**Task to carry out**. Copy the lines below exactly. Start at the first and finish with the line containing "Predicted complex (target, then".

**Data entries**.
/---

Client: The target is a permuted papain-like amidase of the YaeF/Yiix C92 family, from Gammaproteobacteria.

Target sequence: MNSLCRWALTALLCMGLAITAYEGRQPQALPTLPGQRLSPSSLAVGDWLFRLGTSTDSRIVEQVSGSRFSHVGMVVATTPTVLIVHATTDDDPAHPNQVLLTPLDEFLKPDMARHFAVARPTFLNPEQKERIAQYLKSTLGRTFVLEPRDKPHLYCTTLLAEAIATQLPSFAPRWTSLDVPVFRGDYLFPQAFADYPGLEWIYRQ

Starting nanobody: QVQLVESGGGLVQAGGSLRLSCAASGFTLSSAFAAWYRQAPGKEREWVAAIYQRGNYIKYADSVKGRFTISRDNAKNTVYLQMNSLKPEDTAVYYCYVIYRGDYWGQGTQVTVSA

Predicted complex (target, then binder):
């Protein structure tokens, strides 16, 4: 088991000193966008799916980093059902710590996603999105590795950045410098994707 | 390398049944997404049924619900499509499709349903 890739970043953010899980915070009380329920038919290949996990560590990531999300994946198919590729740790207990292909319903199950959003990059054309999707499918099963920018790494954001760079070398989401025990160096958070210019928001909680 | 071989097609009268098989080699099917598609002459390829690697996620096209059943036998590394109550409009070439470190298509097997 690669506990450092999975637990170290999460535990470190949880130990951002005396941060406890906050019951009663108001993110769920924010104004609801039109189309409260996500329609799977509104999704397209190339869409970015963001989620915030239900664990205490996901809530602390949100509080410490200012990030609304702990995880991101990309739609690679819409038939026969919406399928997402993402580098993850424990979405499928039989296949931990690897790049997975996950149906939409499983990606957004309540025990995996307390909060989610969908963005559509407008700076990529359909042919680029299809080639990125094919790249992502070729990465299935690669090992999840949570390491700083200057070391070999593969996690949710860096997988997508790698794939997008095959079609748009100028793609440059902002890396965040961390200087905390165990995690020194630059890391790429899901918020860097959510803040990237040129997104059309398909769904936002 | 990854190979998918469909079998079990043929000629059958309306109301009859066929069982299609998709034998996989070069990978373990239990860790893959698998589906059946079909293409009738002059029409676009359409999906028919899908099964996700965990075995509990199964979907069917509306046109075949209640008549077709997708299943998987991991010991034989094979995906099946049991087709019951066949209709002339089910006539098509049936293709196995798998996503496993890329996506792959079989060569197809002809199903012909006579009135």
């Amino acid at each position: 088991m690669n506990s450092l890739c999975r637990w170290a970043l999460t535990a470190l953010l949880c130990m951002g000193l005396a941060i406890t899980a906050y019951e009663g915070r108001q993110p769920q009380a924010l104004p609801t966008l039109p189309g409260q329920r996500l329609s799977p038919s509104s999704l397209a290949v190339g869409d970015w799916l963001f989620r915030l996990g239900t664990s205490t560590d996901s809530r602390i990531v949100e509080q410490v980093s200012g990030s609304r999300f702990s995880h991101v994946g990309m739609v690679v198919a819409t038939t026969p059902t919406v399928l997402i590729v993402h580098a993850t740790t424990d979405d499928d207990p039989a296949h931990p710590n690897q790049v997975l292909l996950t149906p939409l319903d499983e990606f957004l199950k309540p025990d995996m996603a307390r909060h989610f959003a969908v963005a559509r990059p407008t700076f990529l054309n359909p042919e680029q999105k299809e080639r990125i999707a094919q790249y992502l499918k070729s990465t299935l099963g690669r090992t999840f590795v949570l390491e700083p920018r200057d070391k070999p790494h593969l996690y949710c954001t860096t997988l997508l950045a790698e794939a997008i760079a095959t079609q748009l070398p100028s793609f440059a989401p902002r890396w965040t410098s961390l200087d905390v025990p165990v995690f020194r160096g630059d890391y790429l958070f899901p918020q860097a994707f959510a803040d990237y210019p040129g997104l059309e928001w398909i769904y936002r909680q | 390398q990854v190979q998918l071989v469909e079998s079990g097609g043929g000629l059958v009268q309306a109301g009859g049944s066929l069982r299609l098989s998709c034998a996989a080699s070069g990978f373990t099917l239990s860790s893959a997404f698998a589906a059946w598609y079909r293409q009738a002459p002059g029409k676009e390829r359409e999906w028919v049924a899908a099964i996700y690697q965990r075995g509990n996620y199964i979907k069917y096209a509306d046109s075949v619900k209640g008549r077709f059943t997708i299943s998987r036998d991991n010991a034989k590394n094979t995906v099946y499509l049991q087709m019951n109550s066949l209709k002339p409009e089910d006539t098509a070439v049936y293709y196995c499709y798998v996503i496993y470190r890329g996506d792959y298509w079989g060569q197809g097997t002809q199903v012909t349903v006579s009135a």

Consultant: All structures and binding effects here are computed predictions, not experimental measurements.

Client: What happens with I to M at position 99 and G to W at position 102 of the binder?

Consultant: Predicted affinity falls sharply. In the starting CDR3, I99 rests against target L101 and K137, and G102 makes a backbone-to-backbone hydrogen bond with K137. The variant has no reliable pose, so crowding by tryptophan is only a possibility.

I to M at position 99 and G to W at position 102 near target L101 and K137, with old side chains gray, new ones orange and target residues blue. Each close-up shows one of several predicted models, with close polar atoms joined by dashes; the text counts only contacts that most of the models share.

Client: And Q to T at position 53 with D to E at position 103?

\---

**Response**.
Client: The target is a permuted papain-like amidase of the YaeF/Yiix C92 family, from Gammaproteobacteria.

Target sequence: MNSLCRWALTALLCMGLAITAYEGRQPQALPTLPGQRLSPSSLAVGDWLFRLGTSTDSRIVEQVSGSRFSHVGMVVATTPTVLIVHATTDDDPAHPNQVLLTPLDEFLKPDMARHFAVARPTFLNPEQKERIAQYLKSTLGRTFVLEPRDKPHLYCTTLLAEAIATQLPSFAPRWTSLDVPVFRGDYLFPQAFADYPGLEWIYRQ

Starting nanobody: QVQLVESGGGLVQAGGSLRLSCAASGFTLSSAFAAWYRQAPGKEREWVAAIYQRGNYIKYADSVKGRFTISRDNAKNTVYLQMNSLKPEDTAVYYCYVIYRGDYWGQGTQVTVSA

Predicted complex (target, then binder):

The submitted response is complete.